Records drawn from a dataset
______________________________

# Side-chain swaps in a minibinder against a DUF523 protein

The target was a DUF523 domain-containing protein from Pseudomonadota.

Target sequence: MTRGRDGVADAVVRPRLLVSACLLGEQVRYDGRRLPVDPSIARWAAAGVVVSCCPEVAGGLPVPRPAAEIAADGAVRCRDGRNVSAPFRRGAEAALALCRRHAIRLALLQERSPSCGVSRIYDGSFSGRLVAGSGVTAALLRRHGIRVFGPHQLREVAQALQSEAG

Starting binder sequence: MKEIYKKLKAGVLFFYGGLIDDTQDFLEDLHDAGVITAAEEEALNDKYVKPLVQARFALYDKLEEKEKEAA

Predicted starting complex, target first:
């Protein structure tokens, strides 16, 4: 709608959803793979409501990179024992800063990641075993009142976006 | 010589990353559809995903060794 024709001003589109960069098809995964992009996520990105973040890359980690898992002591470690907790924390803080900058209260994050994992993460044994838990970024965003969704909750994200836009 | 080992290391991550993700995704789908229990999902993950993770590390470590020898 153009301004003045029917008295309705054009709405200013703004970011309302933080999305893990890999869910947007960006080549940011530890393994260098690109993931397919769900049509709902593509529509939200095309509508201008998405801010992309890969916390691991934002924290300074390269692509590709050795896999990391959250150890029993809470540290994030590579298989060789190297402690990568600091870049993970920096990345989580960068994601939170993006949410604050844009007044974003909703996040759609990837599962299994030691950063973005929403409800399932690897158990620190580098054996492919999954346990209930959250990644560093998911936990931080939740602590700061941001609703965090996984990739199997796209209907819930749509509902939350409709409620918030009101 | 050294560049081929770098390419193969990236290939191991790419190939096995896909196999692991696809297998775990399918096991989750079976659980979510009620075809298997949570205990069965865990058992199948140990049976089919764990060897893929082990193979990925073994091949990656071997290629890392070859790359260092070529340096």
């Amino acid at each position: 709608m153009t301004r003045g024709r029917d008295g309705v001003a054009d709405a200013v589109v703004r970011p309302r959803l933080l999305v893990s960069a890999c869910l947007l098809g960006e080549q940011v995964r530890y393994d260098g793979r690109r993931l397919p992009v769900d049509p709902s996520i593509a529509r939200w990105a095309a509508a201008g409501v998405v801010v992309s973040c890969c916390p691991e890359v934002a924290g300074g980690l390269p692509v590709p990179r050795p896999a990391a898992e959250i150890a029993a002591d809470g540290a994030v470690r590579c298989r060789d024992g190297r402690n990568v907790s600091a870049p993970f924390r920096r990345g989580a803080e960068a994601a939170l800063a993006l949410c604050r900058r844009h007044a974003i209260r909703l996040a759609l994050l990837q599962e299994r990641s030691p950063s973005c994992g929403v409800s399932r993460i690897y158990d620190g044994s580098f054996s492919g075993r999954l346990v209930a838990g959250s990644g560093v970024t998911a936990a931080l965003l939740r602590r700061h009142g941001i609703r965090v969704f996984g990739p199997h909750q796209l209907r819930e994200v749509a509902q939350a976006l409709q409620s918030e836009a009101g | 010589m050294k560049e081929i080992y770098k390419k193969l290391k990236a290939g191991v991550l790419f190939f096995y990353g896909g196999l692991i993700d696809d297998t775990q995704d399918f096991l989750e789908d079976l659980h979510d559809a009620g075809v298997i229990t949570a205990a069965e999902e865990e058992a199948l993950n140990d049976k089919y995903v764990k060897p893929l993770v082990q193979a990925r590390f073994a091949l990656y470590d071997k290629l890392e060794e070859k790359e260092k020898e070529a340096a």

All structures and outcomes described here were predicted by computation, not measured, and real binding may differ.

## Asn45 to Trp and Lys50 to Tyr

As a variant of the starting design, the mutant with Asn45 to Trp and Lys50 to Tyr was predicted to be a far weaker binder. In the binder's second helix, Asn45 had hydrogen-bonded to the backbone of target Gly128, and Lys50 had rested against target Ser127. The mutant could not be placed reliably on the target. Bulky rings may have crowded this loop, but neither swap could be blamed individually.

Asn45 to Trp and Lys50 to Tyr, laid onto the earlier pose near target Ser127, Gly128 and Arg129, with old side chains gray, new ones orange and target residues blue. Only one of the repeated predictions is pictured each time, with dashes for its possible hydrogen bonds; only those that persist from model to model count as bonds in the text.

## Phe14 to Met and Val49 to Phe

______________________________

- [EXERCISE DESCRIPTION]: Print exactly, and only, the lines from the line that contains "As a variant" through the last line of the records.

- [OUTPUT FOR THIS TASK]:
As a variant of the starting design, the mutant with Asn45 to Trp and Lys50 to Tyr was predicted to be a far weaker binder. In the binder's second helix, Asn45 had hydrogen-bonded to the backbone of target Gly128, and Lys50 had rested against target Ser127. The mutant could not be placed reliably on the target. Bulky rings may have crowded this loop, but neither swap could be blamed individually.

Asn45 to Trp and Lys50 to Tyr, laid onto the earlier pose near target Ser127, Gly128 and Arg129, with old side chains gray, new ones orange and target residues blue. Only one of the repeated predictions is pictured each time, with dashes for its possible hydrogen bonds; only those that persist from model to model count as bonds in the text.

## Phe14 to Met and Val49 to Phe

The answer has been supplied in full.